'''

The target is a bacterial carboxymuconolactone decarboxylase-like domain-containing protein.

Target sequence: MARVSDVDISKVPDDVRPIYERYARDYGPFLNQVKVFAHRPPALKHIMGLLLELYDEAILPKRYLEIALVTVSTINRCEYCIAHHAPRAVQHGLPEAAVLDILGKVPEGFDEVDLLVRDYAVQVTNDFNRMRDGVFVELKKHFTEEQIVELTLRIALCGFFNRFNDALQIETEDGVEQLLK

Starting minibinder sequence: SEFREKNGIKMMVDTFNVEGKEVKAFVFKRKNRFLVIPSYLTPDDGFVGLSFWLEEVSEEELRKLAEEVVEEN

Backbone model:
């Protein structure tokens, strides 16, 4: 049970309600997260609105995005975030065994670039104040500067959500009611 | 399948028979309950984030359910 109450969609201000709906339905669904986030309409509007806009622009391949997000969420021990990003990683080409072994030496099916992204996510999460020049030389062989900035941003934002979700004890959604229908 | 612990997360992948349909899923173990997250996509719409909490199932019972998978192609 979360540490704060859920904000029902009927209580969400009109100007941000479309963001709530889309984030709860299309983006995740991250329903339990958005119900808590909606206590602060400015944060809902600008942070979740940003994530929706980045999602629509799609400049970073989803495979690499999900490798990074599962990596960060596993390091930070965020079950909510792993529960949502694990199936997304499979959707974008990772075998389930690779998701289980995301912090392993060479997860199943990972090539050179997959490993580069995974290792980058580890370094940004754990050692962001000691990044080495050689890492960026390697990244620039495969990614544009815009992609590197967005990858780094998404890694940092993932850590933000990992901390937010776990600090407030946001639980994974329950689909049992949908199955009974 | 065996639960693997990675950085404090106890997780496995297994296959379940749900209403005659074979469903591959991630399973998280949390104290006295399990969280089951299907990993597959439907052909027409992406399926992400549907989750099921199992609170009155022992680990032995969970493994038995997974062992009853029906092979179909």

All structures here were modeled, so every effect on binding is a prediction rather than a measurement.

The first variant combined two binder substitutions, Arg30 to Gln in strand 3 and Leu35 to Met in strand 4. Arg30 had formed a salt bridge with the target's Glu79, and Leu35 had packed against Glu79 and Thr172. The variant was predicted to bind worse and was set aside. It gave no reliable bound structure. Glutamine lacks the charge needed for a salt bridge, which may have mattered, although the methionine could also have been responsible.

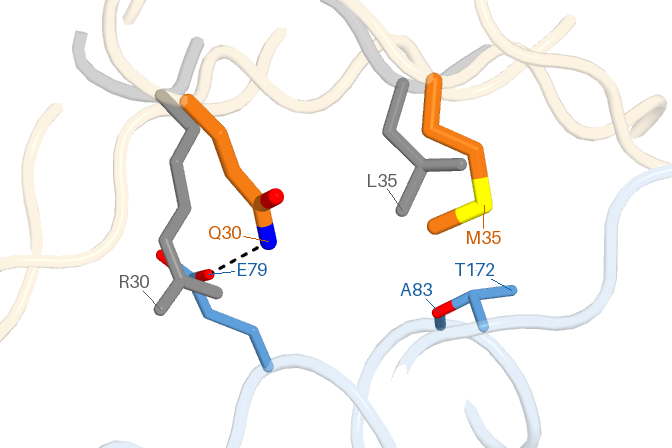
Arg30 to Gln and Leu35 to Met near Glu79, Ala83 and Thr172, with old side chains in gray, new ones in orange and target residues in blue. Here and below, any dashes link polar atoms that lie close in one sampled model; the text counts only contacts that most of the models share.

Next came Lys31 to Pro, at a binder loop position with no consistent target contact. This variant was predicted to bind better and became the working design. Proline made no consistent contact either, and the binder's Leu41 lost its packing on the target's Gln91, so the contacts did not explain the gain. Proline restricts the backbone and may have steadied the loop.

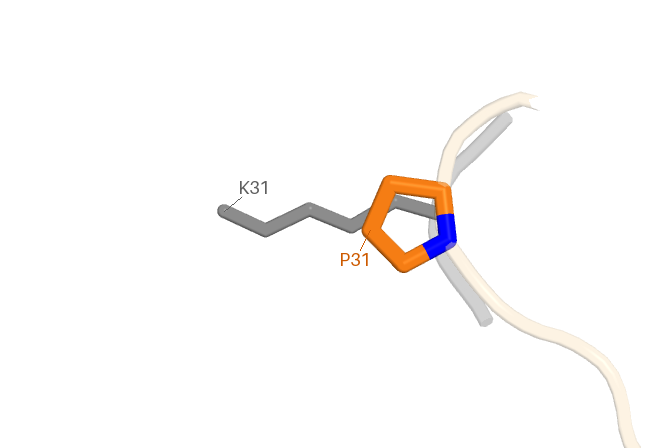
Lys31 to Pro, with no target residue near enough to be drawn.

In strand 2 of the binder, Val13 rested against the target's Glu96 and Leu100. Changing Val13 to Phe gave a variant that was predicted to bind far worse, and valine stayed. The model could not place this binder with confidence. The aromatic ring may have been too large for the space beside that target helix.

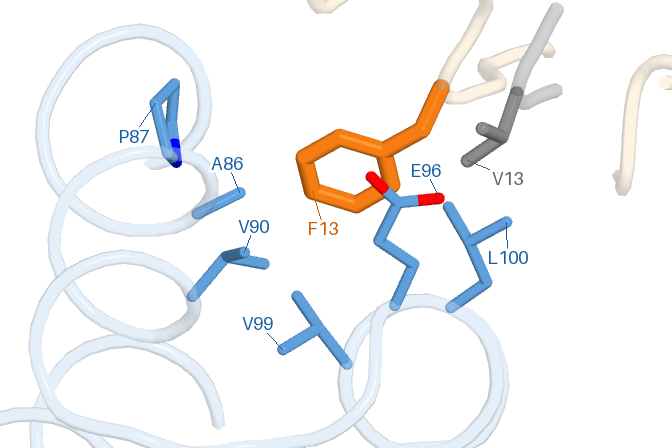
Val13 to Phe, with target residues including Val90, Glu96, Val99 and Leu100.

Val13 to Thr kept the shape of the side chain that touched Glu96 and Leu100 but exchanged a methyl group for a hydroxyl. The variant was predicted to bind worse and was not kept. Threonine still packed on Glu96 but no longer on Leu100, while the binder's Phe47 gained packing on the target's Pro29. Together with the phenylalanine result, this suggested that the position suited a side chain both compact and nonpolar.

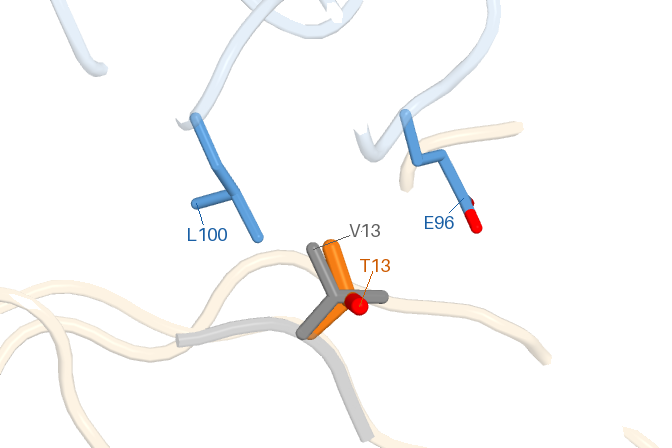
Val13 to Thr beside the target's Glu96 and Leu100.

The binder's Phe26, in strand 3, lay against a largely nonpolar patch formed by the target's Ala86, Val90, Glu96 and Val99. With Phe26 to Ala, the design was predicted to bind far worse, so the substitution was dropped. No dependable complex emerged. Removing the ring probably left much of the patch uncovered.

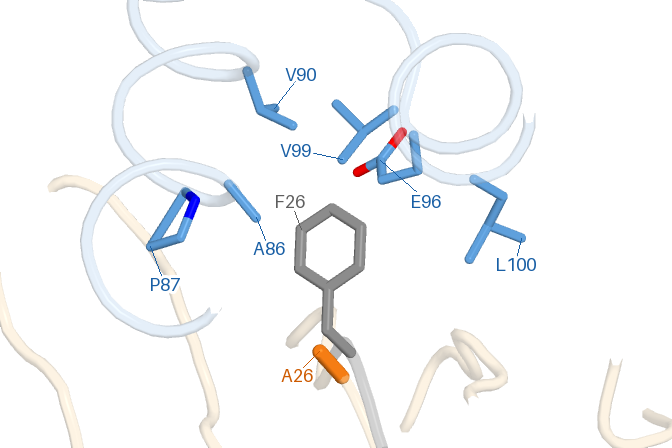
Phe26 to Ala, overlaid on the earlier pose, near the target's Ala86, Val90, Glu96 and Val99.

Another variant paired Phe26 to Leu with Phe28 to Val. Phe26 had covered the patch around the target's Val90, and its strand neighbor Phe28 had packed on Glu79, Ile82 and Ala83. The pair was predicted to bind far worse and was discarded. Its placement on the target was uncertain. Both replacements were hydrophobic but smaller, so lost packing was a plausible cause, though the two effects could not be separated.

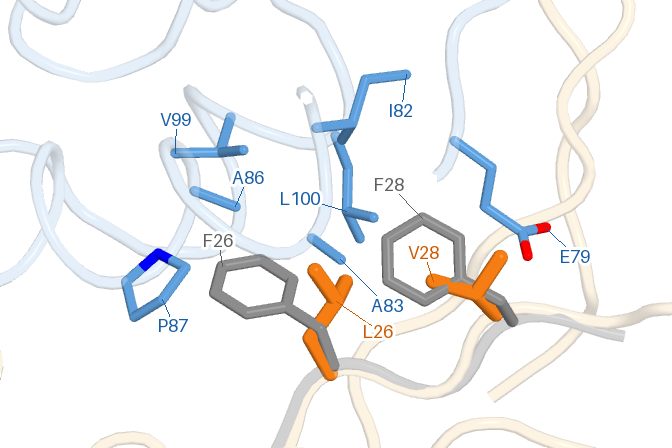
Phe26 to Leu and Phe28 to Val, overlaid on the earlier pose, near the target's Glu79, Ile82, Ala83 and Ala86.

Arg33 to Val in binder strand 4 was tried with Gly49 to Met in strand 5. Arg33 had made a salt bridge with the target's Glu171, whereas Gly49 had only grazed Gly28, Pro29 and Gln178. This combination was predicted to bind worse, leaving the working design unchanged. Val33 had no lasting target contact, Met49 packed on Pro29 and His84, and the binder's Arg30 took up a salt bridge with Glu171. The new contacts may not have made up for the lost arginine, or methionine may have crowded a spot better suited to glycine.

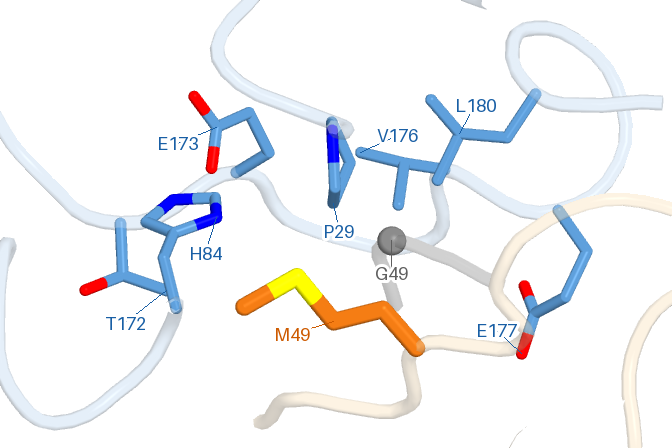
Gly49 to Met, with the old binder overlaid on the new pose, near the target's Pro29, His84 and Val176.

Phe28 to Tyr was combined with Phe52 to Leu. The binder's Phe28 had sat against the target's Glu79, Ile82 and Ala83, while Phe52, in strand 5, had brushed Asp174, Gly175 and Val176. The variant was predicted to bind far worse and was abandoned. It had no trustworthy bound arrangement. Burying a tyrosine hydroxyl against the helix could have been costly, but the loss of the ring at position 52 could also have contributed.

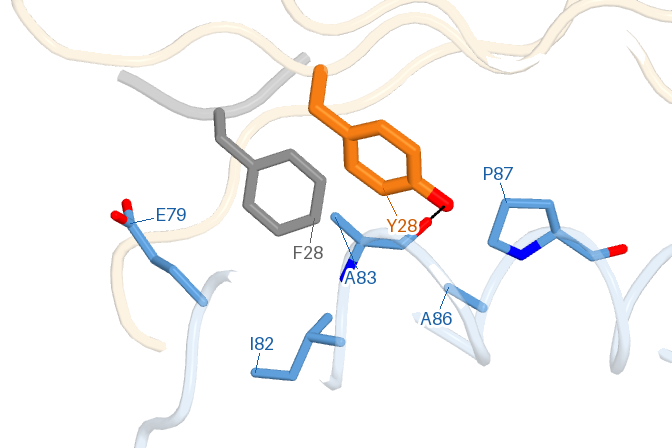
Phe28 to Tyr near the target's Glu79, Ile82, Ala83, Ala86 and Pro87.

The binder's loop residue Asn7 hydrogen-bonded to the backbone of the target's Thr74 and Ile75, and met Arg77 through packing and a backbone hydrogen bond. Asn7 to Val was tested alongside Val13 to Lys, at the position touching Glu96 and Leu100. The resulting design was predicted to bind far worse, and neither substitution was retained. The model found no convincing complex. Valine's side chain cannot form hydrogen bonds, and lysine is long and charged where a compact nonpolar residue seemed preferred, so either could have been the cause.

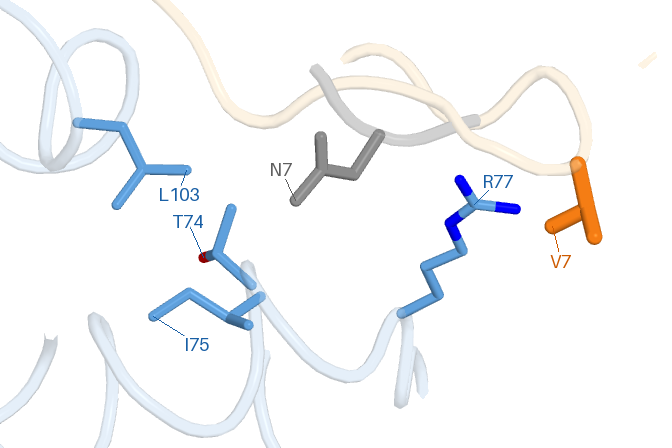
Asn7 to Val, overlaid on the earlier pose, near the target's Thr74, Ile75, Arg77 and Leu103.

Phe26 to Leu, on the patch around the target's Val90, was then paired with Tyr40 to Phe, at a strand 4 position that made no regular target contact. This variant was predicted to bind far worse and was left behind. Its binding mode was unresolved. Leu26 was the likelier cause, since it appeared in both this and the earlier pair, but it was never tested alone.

'''

> Your objective: Except for the pictures, set down all of the records exactly as they are.

> Result for this exercise:
The target is a bacterial carboxymuconolactone decarboxylase-like domain-containing protein.

Target sequence: MARVSDVDISKVPDDVRPIYERYARDYGPFLNQVKVFAHRPPALKHIMGLLLELYDEAILPKRYLEIALVTVSTINRCEYCIAHHAPRAVQHGLPEAAVLDILGKVPEGFDEVDLLVRDYAVQVTNDFNRMRDGVFVELKKHFTEEQIVELTLRIALCGFFNRFNDALQIETEDGVEQLLK

Starting minibinder sequence: SEFREKNGIKMMVDTFNVEGKEVKAFVFKRKNRFLVIPSYLTPDDGFVGLSFWLEEVSEEELRKLAEEVVEEN

Backbone model:
């Protein structure tokens, strides 16, 4: 049970309600997260609105995005975030065994670039104040500067959500009611 | 399948028979309950984030359910 109450969609201000709906339905669904986030309409509007806009622009391949997000969420021990990003990683080409072994030496099916992204996510999460020049030389062989900035941003934002979700004890959604229908 | 612990997360992948349909899923173990997250996509719409909490199932019972998978192609 979360540490704060859920904000029902009927209580969400009109100007941000479309963001709530889309984030709860299309983006995740991250329903339990958005119900808590909606206590602060400015944060809902600008942070979740940003994530929706980045999602629509799609400049970073989803495979690499999900490798990074599962990596960060596993390091930070965020079950909510792993529960949502694990199936997304499979959707974008990772075998389930690779998701289980995301912090392993060479997860199943990972090539050179997959490993580069995974290792980058580890370094940004754990050692962001000691990044080495050689890492960026390697990244620039495969990614544009815009992609590197967005990858780094998404890694940092993932850590933000990992901390937010776990600090407030946001639980994974329950689909049992949908199955009974 | 065996639960693997990675950085404090106890997780496995297994296959379940749900209403005659074979469903591959991630399973998280949390104290006295399990969280089951299907990993597959439907052909027409992406399926992400549907989750099921199992609170009155022992680990032995969970493994038995997974062992009853029906092979179909």

All structures here were modeled, so every effect on binding is a prediction rather than a measurement.

The first variant combined two binder substitutions, Arg30 to Gln in strand 3 and Leu35 to Met in strand 4. Arg30 had formed a salt bridge with the target's Glu79, and Leu35 had packed against Glu79 and Thr172. The variant was predicted to bind worse and was set aside. It gave no reliable bound structure. Glutamine lacks the charge needed for a salt bridge, which may have mattered, although the methionine could also have been responsible.

Arg30 to Gln and Leu35 to Met near Glu79, Ala83 and Thr172, with old side chains in gray, new ones in orange and target residues in blue. Here and below, any dashes link polar atoms that lie close in one sampled model; the text counts only contacts that most of the models share.

Next came Lys31 to Pro, at a binder loop position with no consistent target contact. This variant was predicted to bind better and became the working design. Proline made no consistent contact either, and the binder's Leu41 lost its packing on the target's Gln91, so the contacts did not explain the gain. Proline restricts the backbone and may have steadied the loop.

Lys31 to Pro, with no target residue near enough to be drawn.

In strand 2 of the binder, Val13 rested against the target's Glu96 and Leu100. Changing Val13 to Phe gave a variant that was predicted to bind far worse, and valine stayed. The model could not place this binder with confidence. The aromatic ring may have been too large for the space beside that target helix.

Val13 to Phe, with target residues including Val90, Glu96, Val99 and Leu100.

Val13 to Thr kept the shape of the side chain that touched Glu96 and Leu100 but exchanged a methyl group for a hydroxyl. The variant was predicted to bind worse and was not kept. Threonine still packed on Glu96 but no longer on Leu100, while the binder's Phe47 gained packing on the target's Pro29. Together with the phenylalanine result, this suggested that the position suited a side chain both compact and nonpolar.

Val13 to Thr beside the target's Glu96 and Leu100.

The binder's Phe26, in strand 3, lay against a largely nonpolar patch formed by the target's Ala86, Val90, Glu96 and Val99. With Phe26 to Ala, the design was predicted to bind far worse, so the substitution was dropped. No dependable complex emerged. Removing the ring probably left much of the patch uncovered.

Phe26 to Ala, overlaid on the earlier pose, near the target's Ala86, Val90, Glu96 and Val99.

Another variant paired Phe26 to Leu with Phe28 to Val. Phe26 had covered the patch around the target's Val90, and its strand neighbor Phe28 had packed on Glu79, Ile82 and Ala83. The pair was predicted to bind far worse and was discarded. Its placement on the target was uncertain. Both replacements were hydrophobic but smaller, so lost packing was a plausible cause, though the two effects could not be separated.

Phe26 to Leu and Phe28 to Val, overlaid on the earlier pose, near the target's Glu79, Ile82, Ala83 and Ala86.

Arg33 to Val in binder strand 4 was tried with Gly49 to Met in strand 5. Arg33 had made a salt bridge with the target's Glu171, whereas Gly49 had only grazed Gly28, Pro29 and Gln178. This combination was predicted to bind worse, leaving the working design unchanged. Val33 had no lasting target contact, Met49 packed on Pro29 and His84, and the binder's Arg30 took up a salt bridge with Glu171. The new contacts may not have made up for the lost arginine, or methionine may have crowded a spot better suited to glycine.

Gly49 to Met, with the old binder overlaid on the new pose, near the target's Pro29, His84 and Val176.

Phe28 to Tyr was combined with Phe52 to Leu. The binder's Phe28 had sat against the target's Glu79, Ile82 and Ala83, while Phe52, in strand 5, had brushed Asp174, Gly175 and Val176. The variant was predicted to bind far worse and was abandoned. It had no trustworthy bound arrangement. Burying a tyrosine hydroxyl against the helix could have been costly, but the loss of the ring at position 52 could also have contributed.

Phe28 to Tyr near the target's Glu79, Ile82, Ala83, Ala86 and Pro87.

The binder's loop residue Asn7 hydrogen-bonded to the backbone of the target's Thr74 and Ile75, and met Arg77 through packing and a backbone hydrogen bond. Asn7 to Val was tested alongside Val13 to Lys, at the position touching Glu96 and Leu100. The resulting design was predicted to bind far worse, and neither substitution was retained. The model found no convincing complex. Valine's side chain cannot form hydrogen bonds, and lysine is long and charged where a compact nonpolar residue seemed preferred, so either could have been the cause.

Asn7 to Val, overlaid on the earlier pose, near the target's Thr74, Ile75, Arg77 and Leu103.

Phe26 to Leu, on the patch around the target's Val90, was then paired with Tyr40 to Phe, at a strand 4 position that made no regular target contact. This variant was predicted to bind far worse and was left behind. Its binding mode was unresolved. Leu26 was the likelier cause, since it appeared in both this and the earlier pair, but it was never tested alone.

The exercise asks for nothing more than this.